Abstract

Institutions matter in antitrust, at least as much as ideas. Most antitrust arguments, and especially the contretemps currently enjoying some attention in the popular press, imagine that antitrust problems are short- or medium-term matters, and that they can be corrected with local doctrinal steps. I suggest there is a deeper problem, a phenomenon more deeply inherent in the nature of competition itself. The problem will cyclically recur, so long as institutional brakes are unavailable to keep it at bay. Specifically, it seems that competitive markets are difficult to preserve without some prospective, no-fault rule to control concentration for its own sake. At least nominally, American antitrust has such a rule in its basic merger law, Clayton Act § 7, but the rest of it consists of retrospective, fault-based, law-enforcement rules that in their application are by nature somewhat piecemeal. A prospective concentration rule is needed because once markets become concentrated, situations are common in which neither disciplinary new entry nor retrospective conduct remedies can restore competition.

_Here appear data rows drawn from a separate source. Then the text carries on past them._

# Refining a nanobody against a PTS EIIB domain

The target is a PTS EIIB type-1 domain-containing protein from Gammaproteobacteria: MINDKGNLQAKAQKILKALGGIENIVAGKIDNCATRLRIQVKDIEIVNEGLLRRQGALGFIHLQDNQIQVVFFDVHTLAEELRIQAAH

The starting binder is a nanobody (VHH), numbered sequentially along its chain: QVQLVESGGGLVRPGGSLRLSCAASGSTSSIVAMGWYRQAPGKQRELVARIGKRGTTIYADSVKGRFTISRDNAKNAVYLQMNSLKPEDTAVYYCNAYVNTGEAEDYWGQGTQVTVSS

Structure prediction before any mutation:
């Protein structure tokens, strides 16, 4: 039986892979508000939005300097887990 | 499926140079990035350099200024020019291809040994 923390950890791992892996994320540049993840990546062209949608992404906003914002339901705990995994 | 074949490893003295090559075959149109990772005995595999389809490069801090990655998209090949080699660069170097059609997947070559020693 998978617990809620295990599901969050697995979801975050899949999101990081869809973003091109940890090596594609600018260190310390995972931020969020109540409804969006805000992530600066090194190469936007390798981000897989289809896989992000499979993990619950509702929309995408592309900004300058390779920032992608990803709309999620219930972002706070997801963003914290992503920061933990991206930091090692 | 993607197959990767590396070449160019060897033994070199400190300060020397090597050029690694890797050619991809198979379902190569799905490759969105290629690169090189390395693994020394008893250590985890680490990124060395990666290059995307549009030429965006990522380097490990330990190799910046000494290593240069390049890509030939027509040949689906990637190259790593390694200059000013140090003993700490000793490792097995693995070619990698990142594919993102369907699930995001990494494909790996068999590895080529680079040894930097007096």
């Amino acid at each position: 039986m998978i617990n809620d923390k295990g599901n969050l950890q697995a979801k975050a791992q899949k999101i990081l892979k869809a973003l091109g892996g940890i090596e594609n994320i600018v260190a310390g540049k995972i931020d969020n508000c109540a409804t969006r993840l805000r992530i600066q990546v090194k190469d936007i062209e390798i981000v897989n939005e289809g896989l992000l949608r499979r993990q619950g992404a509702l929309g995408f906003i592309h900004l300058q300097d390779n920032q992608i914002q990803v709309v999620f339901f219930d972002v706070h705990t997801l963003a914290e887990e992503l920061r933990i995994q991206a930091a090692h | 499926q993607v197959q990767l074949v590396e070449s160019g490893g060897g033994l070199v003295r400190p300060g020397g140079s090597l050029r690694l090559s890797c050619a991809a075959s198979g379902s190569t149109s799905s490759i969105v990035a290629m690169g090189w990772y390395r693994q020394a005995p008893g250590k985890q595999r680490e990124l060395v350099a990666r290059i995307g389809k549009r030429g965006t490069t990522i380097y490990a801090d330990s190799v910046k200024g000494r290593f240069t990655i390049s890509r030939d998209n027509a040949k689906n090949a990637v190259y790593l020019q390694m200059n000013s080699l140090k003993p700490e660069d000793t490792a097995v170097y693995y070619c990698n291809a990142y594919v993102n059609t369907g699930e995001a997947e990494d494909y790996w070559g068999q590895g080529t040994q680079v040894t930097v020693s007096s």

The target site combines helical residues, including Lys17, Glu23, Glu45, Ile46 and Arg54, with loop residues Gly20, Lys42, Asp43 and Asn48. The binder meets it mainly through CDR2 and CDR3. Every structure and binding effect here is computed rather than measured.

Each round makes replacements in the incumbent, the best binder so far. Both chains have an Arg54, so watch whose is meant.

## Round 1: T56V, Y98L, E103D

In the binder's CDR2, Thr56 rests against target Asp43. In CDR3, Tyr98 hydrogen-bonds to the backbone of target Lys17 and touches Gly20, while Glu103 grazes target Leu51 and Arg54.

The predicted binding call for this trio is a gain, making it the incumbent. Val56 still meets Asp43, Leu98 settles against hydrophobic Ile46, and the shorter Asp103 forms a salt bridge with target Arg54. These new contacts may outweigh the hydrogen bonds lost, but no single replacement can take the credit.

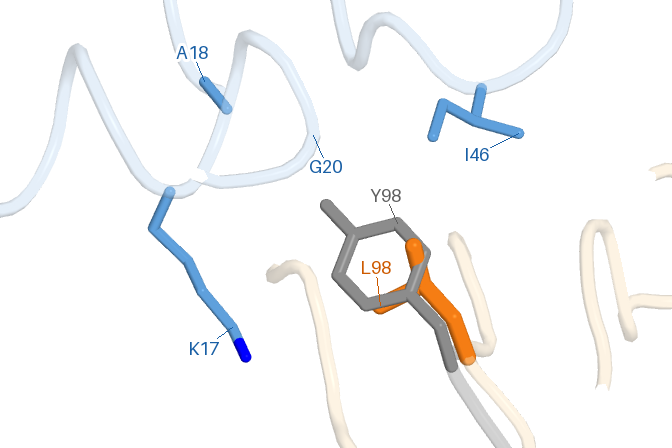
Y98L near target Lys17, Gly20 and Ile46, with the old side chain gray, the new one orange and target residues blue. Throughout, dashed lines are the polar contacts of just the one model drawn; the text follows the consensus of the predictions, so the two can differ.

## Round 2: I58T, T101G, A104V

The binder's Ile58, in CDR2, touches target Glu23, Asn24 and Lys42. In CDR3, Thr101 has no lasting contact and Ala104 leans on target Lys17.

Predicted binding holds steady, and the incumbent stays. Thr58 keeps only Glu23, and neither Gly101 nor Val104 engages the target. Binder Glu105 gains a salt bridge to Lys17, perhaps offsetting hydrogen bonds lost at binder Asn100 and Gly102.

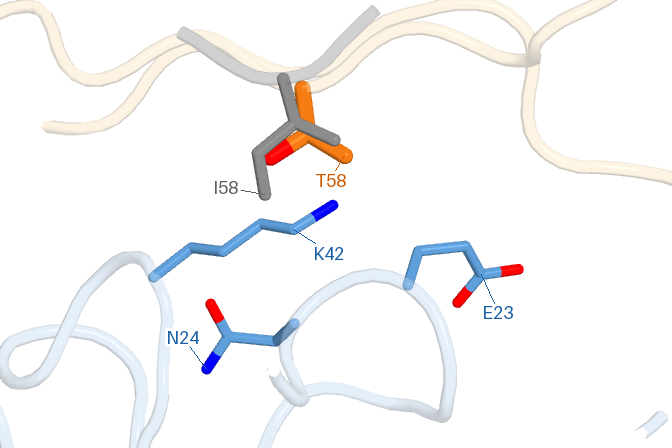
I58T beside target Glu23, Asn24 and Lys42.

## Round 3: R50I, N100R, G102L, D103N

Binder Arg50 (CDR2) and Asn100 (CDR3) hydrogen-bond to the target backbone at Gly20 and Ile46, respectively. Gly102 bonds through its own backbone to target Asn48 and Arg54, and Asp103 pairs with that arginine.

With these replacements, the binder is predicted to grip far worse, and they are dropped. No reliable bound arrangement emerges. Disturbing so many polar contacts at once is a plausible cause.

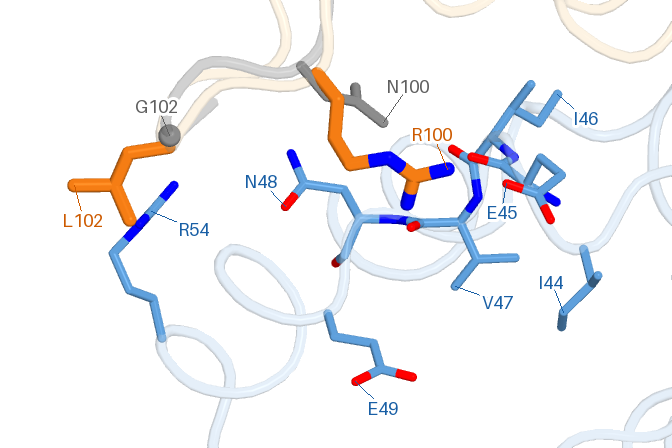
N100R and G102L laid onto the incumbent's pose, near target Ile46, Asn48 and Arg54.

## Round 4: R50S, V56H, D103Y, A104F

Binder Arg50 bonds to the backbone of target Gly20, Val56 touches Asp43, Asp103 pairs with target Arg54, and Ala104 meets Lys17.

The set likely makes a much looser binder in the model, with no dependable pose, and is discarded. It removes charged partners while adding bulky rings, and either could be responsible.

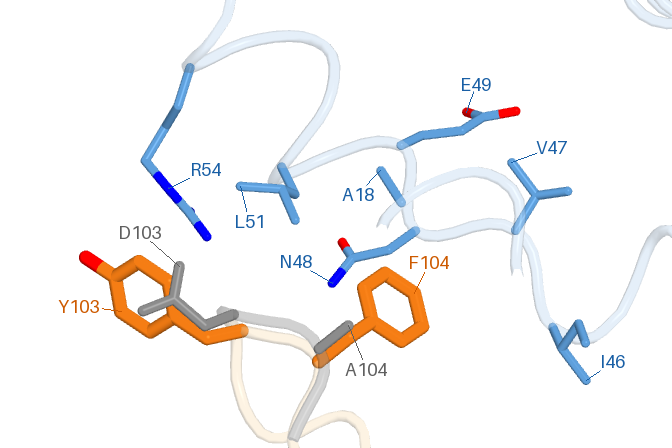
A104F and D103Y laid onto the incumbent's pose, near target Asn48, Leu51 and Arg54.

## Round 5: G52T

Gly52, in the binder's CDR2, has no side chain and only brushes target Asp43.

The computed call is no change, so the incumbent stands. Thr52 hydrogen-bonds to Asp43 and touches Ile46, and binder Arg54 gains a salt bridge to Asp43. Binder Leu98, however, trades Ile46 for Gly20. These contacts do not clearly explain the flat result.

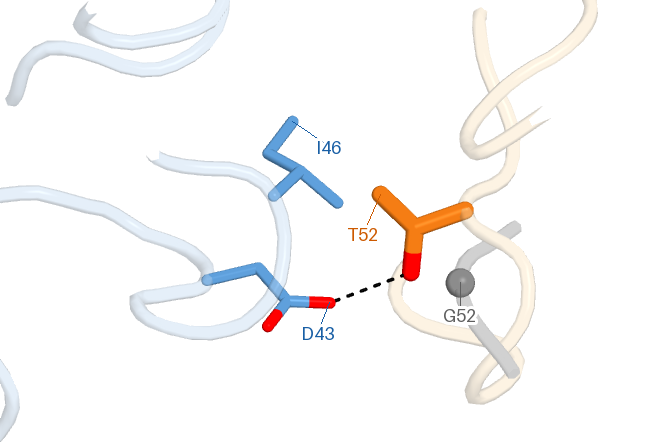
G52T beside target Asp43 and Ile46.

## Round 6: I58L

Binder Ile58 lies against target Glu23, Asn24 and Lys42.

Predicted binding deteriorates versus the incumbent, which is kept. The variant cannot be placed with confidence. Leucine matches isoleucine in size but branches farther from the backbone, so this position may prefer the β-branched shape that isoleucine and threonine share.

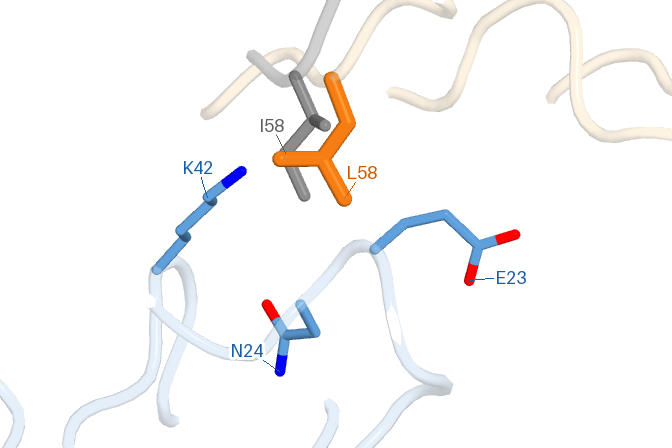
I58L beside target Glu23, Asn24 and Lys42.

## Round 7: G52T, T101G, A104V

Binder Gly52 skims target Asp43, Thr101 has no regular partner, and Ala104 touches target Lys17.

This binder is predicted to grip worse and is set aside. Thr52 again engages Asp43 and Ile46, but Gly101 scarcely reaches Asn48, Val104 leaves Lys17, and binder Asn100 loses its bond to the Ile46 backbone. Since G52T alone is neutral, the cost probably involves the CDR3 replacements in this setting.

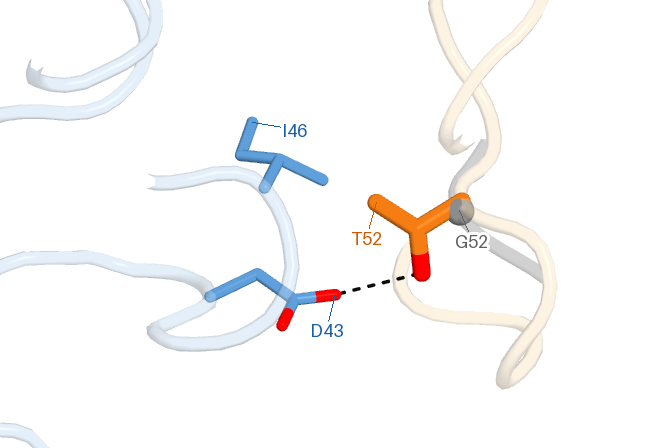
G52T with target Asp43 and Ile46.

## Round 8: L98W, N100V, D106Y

The deeper problem inherent in competition policy, which demonstrates the significance of institutions as well as ideas, is that such a rule is also most difficult to enforce. That is so because markets in their ordinary operation are confusing and contradictory to watch, and the hardest interventions for government to defend to a skeptical public are those that are prospective. Finally, however, it so happens that one institutional correction currently on the legislative agenda could conceivably do some good in correcting for this problem—a specific plank in congressional Democrats’ “Better Deal” platform.